Robert: I don’t hate Germans – I hate what they do to themselves. They came for a grand view of Paris and instead got a view of my ass…and something more. I’m sorry for them. Their culture holds them captive. [Screaming the following.] But if they don’t get their fucking eyes off me, I’m going to launch a few Messerschmitts of my own. Got it Mein-a Herr! Got it Mein-a Frau!
Julia: Next is Robert Bates. [Spot on Robert.]
Robert: Cynthia, thank you for selecting us for your training.
Julia [from the darkness]: And, thank you, King of the Fruit Loops, for showing the rest of us how to curtsy asshole first.
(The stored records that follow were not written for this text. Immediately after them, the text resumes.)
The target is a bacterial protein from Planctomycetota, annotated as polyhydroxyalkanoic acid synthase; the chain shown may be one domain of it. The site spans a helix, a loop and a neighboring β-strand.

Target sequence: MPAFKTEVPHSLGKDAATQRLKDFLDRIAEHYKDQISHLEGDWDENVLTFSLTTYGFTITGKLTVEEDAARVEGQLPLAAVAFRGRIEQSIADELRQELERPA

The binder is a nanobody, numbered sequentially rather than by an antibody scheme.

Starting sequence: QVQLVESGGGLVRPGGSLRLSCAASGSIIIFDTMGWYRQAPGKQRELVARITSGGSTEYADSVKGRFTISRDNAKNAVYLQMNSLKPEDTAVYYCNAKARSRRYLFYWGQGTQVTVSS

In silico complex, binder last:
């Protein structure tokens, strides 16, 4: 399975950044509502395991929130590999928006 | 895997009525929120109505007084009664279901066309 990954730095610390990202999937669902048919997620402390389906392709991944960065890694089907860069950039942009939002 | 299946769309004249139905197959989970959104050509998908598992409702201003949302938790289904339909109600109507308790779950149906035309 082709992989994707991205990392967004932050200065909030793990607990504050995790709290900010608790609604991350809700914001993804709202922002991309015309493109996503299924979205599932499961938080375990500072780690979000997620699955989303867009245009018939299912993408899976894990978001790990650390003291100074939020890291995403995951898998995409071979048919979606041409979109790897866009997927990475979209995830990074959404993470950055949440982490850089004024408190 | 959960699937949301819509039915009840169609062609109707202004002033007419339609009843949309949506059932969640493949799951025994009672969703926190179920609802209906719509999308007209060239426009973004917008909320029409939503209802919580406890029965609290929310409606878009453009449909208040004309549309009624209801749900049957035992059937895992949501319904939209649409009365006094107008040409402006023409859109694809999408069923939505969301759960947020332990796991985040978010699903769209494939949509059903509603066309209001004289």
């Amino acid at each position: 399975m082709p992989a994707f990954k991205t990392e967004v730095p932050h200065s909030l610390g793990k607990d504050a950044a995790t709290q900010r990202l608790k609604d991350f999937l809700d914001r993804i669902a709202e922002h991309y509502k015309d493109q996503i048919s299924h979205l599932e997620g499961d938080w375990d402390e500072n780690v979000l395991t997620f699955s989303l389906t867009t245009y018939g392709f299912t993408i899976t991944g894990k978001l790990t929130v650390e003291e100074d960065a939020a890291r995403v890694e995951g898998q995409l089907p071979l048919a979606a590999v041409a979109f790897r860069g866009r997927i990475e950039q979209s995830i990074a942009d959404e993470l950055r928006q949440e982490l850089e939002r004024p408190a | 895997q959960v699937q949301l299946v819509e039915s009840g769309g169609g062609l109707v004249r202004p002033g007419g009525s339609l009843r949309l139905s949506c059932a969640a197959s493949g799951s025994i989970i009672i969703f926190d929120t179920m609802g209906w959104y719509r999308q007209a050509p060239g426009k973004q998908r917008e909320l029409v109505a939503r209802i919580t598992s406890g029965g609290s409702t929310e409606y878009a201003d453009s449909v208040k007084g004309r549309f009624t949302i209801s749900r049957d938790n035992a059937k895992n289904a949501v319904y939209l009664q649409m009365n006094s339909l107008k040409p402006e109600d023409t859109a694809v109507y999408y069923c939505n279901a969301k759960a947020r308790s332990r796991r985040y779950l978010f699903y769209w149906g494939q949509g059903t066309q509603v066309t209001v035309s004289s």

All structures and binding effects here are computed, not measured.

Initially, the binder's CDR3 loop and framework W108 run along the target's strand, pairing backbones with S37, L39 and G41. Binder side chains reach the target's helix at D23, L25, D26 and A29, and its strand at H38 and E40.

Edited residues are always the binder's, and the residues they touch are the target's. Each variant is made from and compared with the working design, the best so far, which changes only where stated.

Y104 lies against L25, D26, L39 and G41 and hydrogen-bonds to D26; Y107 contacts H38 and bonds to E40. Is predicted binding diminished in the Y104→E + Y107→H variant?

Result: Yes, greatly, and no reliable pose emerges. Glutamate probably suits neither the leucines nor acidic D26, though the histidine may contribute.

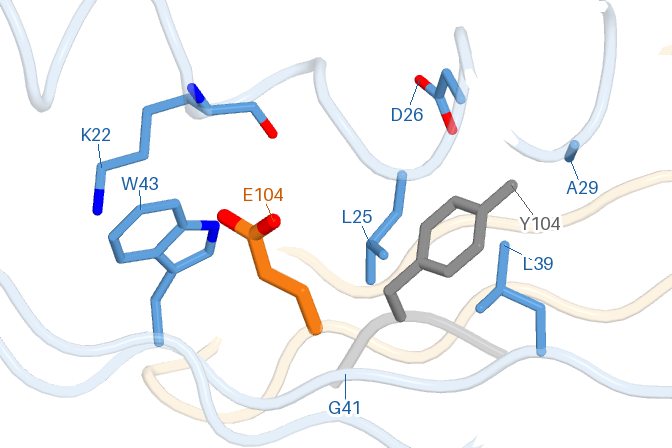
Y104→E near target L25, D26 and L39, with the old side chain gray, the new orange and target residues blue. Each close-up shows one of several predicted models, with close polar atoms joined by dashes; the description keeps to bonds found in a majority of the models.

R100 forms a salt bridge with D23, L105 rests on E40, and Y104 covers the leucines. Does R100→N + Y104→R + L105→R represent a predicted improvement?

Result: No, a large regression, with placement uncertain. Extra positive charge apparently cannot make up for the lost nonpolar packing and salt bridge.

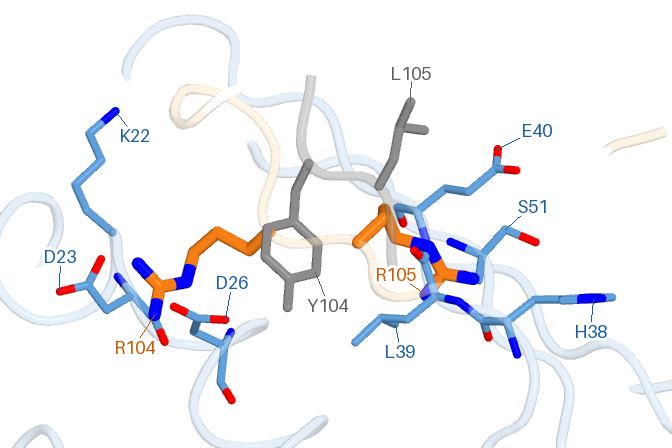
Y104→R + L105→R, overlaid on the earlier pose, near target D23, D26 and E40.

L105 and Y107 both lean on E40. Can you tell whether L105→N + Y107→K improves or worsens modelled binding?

Darling: Nice, Julia. Very nice.
Julia [returning one file and obtaining another]: Robert is our elderstateman. He's been in and out of various group therapies for over 20 years. His trauma was an accident which killed his father and mother. He was discovered living on the family's farm -- he was an only child -- years after his parents had passed. No one knew how he survived. The bodies of his parents were never recovered, though local authorities assumed he buried them or they were consumed by animals. He's tormented by these events, though his outward affect is mostly compliant, even professional.
Robert: I could attend other groups, where my fellow participants have a more mature grasp of their illnesses. Please don’t mistake me: I’m still burdened with trauma. But I’ve had more time to roll the issues around in the mud, so to speak, and consume only what I could stomach. My fellow group members still have milk on their whiskers.
Julia: You will find Robert to be well concealed behind his self-insight.
Cynthia: Darling’s last, right? [Spot on Darling.]
Julia: Darling is a transsexual. Born Herbert as the only boy in a Mormon family of 8 girls. Mother left the fold when he was 10 to join – I know it sounds crazy -- a traveling French circus. Something about chasing the Human Cannonball. Ergo Herbert's obsession with Paris, where she (he insists on being addressed as "she") imagines that she will one day be reunited with her Mother. Her father and siblings have soundly rejected her sexual explorations, and she’s been expelled from the LDS Church.
Darling: The pleasure is all mine. I love your pumps.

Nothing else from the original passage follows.